A shaft 38 extends through top wall 32 into cylinder 36 and is connected to plunger assembly 40 having a plunger 42. Shaft 38 is connected to or extends downhole from a sucker rod, not shown, that is connected to motivation means such as a pump jack or other reciprocating device for moving plunger assembly 40 within pump housing 30.

A sliding piston 48 is positioned within pump cylinder 36 between top wall 32 and plunger 42. Piston 48 divides cylinder 36 into an oil chamber 37, between top wall 32 and piston 48, and a water fluid chamber 39, between piston 48 and plunger 42. Sliding piston 48 is free to move separate from movement of shaft 38. A biasing mechanism 50, such as a spring, may be positioned in oil chamber 37 to act on piston 48. Biasing mechanism 50 provides a pre-load to control the differential between the water injection pressure and the pressure to lift the oil to the surface and to enhance oil induction priority.
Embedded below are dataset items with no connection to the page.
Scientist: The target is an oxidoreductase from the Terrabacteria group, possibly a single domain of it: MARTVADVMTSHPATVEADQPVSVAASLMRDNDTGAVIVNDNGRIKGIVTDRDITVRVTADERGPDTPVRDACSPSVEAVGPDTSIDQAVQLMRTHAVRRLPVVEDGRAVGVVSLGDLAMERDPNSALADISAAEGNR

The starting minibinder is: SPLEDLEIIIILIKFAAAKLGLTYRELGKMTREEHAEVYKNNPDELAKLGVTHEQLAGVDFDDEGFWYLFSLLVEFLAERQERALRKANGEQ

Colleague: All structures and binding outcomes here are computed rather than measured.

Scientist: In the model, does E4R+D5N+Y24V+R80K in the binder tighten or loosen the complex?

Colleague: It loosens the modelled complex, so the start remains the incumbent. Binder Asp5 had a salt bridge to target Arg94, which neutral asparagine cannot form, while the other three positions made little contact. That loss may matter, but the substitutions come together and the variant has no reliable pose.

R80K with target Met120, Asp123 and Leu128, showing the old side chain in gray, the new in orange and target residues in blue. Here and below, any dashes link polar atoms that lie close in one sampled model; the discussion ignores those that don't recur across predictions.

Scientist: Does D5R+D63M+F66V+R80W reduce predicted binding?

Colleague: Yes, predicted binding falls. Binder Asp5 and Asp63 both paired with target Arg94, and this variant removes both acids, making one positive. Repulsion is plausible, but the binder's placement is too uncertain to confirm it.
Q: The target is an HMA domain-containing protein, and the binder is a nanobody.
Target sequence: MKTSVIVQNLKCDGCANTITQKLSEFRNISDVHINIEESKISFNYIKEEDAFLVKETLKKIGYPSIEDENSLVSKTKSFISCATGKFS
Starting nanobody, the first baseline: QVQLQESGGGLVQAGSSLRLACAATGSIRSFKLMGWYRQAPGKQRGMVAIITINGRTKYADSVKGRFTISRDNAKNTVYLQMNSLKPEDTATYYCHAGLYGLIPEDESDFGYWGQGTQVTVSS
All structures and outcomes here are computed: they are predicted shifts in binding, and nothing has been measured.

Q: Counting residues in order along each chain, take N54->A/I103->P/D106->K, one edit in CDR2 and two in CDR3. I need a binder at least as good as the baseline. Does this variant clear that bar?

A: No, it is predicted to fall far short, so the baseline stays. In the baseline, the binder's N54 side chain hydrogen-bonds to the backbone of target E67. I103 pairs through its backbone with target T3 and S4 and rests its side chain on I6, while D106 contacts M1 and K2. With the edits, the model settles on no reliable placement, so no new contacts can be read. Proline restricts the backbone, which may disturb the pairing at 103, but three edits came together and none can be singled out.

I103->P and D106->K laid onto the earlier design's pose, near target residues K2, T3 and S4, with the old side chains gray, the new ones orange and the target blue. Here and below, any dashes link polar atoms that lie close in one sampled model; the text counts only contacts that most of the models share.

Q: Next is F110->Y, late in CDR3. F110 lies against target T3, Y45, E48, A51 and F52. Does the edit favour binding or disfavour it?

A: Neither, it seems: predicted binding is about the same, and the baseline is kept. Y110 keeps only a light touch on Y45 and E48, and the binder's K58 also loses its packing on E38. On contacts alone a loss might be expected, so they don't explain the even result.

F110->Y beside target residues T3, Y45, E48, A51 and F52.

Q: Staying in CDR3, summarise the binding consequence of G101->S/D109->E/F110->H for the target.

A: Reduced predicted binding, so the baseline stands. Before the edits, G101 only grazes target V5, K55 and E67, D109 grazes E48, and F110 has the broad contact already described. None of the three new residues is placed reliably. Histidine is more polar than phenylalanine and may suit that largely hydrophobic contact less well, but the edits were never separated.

Intake of oil 5 from the annulus 54 into pump 24 is provided by oil intake assembly 52. Oil intake assembly includes a line 58 in fluid communication between annulus 54 and oil chamber 37, and a check valve 56 providing one-way fluid flow from annulus 54 into chamber 37. Line 58 includes one or more ports 60 that are desirably positioned in oil 5 portion of the fluid column in annulus 54. In the illustrated embodiment, oil intake assembly 52 includes a fluid selection device to facilitate the preferential intake of oil 5 as opposed to water 7 and to adjust to changes in the level of the water-oil interface 64 in well 12. The fluid selection device is a valve member 62 in functional connection with ports 60 of line 58. In the illustrated embodiment, valve member 62 is a sliding sleeve that is constructed of a material having a density between that of water 7 and oil 5. Other suitable valve members, including float balls and the like may be utilized. Valve member 62 rides proximate to and with water-oil interface 64 exposing ports 60 to oil 5 and closing ports 60 to water 70. Other fluid intake selection mechanisms may be utilized in conjunction with or separate from the illustrated and described fluid selection device, such as an electronic fluid detection and valve operation.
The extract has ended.